It’s World Friendship Day on 30 July and this year Theresa McNally, Creative Practice Manager at national dementia care specialist Vida Healthcare, shares her tips on how to communicate with someone living with dementia and build connections.
- Communicate effectively: Communicating with someone living with dementia can be challenging, especially for those living through the later stages. Explore ways for people to express themselves and connect through alternative methods of communication. This can be anything from picture and word charts and dancing, to puppets and doll therapy.

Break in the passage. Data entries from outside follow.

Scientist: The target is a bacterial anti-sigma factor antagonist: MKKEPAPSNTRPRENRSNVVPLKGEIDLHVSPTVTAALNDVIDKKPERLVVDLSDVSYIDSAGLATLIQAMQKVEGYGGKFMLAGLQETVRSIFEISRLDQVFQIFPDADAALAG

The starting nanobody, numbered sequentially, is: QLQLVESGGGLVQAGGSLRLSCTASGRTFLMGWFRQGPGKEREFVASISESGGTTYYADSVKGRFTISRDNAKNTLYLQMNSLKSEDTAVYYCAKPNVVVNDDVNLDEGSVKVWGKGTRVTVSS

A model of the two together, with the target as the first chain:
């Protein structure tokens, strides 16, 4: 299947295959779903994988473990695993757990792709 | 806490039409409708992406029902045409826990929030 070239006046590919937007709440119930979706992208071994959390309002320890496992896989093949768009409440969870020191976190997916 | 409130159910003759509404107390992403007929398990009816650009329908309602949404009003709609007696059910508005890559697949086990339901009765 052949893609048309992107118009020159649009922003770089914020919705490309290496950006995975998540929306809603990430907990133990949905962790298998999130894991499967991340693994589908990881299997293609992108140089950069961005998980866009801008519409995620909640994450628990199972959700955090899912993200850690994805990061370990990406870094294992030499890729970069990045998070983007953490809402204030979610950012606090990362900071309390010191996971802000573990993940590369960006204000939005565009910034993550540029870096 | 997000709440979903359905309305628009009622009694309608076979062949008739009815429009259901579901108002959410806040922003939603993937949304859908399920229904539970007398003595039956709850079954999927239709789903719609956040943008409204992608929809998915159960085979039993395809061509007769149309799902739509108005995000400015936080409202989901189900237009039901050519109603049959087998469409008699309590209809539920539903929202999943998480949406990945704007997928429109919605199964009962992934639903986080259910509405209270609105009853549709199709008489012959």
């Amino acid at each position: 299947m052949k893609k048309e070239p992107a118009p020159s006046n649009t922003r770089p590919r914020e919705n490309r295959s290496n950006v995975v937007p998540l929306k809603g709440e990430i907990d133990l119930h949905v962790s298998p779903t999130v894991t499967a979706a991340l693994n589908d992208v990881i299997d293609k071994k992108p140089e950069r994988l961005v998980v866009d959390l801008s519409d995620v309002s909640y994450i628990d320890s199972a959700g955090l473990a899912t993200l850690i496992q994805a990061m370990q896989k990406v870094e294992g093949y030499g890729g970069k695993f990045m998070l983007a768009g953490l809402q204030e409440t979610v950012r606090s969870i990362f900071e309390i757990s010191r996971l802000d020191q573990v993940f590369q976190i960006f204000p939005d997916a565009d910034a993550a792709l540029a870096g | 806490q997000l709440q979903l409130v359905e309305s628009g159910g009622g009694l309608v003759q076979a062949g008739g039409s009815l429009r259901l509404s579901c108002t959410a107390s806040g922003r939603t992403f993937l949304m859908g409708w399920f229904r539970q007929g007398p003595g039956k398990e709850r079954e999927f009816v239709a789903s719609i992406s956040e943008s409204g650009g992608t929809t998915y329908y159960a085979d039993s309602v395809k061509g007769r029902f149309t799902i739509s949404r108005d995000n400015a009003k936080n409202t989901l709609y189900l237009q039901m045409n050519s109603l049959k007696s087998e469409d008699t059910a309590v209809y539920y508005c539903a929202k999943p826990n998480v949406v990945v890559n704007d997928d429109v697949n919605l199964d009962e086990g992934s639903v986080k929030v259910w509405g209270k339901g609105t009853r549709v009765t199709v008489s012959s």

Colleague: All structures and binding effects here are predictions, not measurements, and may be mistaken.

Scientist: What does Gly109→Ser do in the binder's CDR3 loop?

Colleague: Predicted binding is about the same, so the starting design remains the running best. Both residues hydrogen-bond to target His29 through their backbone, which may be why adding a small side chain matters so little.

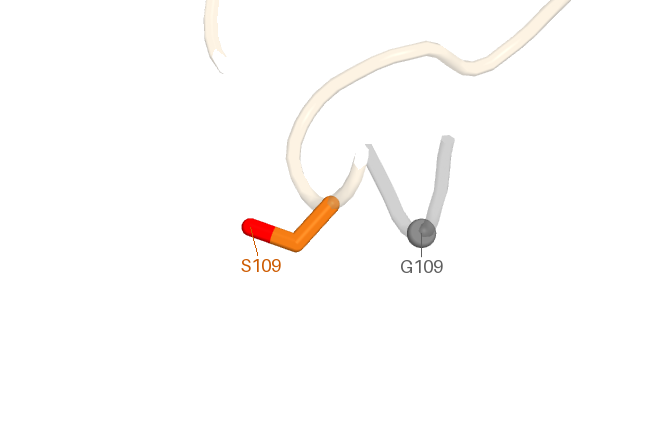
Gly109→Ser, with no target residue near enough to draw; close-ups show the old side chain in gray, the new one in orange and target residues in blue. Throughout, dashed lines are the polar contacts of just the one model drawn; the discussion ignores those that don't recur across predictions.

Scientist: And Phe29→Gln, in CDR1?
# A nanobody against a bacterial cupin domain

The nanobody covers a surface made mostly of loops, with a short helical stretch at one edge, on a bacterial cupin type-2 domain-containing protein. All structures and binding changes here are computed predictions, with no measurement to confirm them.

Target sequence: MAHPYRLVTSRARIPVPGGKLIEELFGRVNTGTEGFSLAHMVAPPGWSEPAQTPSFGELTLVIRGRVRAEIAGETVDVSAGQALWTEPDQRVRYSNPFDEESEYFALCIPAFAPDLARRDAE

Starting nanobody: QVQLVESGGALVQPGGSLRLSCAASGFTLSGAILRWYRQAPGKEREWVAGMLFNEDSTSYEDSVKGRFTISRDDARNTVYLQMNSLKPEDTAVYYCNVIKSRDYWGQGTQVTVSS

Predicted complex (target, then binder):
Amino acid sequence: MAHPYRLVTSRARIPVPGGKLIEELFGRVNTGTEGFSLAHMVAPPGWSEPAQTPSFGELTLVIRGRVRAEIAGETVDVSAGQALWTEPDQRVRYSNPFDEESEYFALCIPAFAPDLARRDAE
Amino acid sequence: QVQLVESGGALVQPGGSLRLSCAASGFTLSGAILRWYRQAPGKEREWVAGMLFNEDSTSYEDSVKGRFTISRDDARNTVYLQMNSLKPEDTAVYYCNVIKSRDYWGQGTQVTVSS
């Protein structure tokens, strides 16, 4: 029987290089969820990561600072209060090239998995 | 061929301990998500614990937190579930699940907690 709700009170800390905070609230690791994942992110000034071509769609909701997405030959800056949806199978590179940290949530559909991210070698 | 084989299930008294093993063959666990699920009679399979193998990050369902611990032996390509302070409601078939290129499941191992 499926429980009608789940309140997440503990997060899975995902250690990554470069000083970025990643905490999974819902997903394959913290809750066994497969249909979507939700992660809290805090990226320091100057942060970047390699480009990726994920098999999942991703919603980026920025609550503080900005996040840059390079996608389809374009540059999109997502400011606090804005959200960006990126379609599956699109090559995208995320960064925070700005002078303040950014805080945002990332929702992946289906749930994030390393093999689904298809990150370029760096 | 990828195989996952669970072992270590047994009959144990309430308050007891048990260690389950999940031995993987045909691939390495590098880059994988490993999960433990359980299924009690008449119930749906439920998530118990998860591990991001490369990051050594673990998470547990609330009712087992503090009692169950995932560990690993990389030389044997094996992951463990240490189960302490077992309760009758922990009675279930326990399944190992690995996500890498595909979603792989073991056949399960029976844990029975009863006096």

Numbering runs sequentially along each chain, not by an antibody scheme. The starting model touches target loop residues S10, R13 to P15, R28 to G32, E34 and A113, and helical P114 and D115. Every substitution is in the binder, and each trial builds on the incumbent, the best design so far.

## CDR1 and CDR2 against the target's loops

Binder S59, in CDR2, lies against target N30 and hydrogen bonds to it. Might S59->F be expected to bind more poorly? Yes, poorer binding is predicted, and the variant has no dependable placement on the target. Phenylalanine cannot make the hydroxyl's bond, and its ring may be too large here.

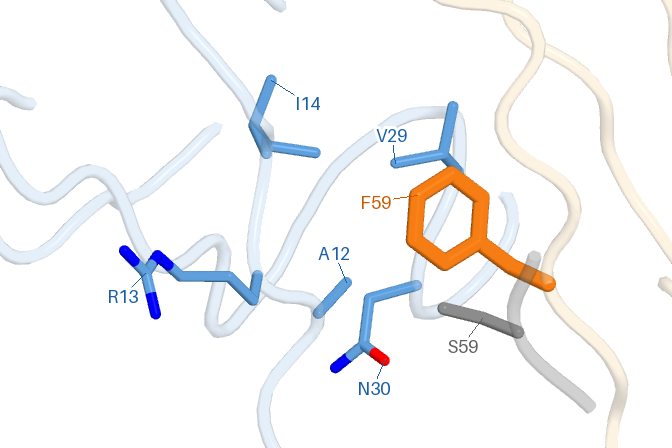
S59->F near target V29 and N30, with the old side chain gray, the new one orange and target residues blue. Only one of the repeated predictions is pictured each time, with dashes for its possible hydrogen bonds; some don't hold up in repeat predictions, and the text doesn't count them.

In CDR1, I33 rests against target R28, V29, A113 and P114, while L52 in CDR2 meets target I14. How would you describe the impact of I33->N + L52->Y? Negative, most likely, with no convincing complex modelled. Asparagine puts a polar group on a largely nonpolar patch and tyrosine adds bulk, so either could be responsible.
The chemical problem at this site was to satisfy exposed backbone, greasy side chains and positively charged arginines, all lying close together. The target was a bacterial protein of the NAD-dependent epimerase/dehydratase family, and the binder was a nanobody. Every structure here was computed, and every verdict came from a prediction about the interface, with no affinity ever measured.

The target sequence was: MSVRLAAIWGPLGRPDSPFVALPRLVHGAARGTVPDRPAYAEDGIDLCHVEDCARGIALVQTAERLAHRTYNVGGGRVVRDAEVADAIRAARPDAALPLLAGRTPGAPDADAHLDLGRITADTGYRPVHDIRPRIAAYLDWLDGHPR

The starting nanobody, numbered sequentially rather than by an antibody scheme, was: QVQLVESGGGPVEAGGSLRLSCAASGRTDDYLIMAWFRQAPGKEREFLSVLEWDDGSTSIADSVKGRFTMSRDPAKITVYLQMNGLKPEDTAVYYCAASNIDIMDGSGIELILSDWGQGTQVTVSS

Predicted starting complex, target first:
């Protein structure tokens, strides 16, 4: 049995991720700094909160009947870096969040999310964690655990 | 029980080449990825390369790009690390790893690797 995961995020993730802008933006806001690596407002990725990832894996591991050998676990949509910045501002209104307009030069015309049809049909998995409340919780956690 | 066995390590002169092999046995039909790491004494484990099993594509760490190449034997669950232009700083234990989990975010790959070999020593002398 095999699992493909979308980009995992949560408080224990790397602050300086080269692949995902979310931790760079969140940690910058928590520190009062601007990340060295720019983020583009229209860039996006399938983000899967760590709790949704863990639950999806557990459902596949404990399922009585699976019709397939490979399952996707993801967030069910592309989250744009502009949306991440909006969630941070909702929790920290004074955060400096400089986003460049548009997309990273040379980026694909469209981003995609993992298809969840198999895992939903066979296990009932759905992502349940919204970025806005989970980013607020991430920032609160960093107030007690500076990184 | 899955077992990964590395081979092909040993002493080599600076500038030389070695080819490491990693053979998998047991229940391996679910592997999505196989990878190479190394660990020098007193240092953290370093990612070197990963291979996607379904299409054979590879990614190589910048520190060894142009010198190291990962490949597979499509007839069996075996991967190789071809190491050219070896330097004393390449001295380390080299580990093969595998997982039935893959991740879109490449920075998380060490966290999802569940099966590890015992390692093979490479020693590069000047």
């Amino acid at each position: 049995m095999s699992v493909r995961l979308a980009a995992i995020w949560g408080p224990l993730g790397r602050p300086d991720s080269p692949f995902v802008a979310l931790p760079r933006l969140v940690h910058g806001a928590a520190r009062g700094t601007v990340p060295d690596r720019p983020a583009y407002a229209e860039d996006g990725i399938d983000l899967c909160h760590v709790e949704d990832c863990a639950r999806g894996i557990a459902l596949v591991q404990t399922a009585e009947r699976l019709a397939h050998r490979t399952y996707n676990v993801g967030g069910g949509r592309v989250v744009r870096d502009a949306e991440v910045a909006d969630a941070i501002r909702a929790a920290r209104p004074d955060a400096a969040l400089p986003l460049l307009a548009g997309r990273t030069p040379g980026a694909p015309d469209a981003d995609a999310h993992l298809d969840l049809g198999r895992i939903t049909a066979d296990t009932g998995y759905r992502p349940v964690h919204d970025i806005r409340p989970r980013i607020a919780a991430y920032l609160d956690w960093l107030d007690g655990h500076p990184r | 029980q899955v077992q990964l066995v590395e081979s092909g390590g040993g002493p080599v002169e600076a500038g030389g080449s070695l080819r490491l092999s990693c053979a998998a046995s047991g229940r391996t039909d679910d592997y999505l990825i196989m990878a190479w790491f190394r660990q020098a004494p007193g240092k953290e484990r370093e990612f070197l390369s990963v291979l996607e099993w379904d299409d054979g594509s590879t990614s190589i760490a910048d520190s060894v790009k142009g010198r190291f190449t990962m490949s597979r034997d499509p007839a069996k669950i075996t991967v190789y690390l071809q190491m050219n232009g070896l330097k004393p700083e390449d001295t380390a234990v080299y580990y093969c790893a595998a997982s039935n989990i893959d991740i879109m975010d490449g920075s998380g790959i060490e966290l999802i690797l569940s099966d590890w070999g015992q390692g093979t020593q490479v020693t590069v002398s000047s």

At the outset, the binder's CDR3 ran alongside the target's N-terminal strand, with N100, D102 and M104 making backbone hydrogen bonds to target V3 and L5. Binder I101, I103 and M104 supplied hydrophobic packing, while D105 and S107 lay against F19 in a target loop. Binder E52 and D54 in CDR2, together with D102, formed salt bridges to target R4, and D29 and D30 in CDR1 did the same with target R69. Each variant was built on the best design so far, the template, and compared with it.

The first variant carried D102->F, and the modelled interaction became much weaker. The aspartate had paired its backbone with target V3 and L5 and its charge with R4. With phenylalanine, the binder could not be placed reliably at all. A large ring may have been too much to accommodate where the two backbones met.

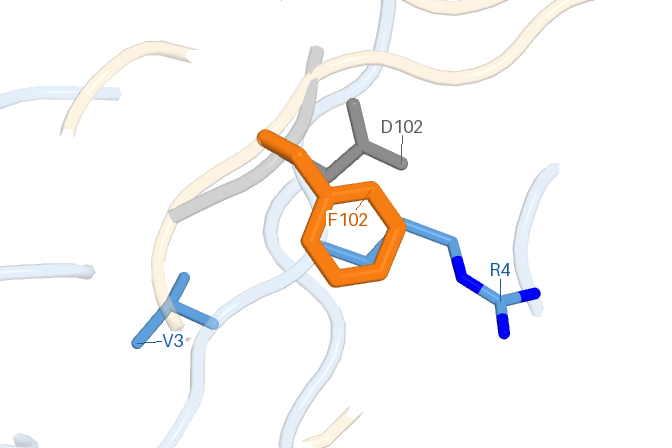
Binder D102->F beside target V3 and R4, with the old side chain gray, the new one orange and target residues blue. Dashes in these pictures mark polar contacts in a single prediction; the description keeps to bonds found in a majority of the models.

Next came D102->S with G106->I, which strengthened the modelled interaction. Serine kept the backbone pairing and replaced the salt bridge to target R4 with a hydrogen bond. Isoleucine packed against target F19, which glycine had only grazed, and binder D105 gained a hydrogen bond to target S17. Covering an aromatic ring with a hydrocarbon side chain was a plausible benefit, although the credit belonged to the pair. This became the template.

- Encourage communication: It’s not only important to communicate effectively, but to encourage people living with dementia to communicate as much as possible. However this can be tricky so make sure you give them enough time to respond and encourage them to join in conversations. It’s also a good idea to let them speak for themselves and be positive.
- Have fun: There are numerous studies which have found that laughter is good for us, from relieving stress to helping us live longer and this is no different for people living with dementia. Whether it’s talking about a funny event, taking part in fun activities together, or laughing about misunderstandings, humour can help to relieve tension and build friendships.
- Learn more about dementia: If you don’t know much about dementia it can be tricky to maintain or build relationships with a friend or loved one who’s been diagnosed. Learn more about the illness and the different ways it can affect people. Understand that although your loved one might be different, it’s important to embrace and accept this.
- It’s not about ‘fixing’: Overcome the mindset of fixing someone living with dementia. Instead we should understand their needs and respect them, and adapt our behaviour to work for them. Remember the symptoms of dementia which people may consider as needing to be fixed, are often just a reaction to the environment they’re in.
Dementia is a progressive illness that, over time, affects a person’s ability to remember and understand basic everyday facts. It can also gradually affect how people communicate and their ability to present rational ideas and reason clearly.
Friendship and connection is crucial for people living with dementia, so this World Friendship Day why not reach out to a loved one, or consider new ways of connecting with the people you care for?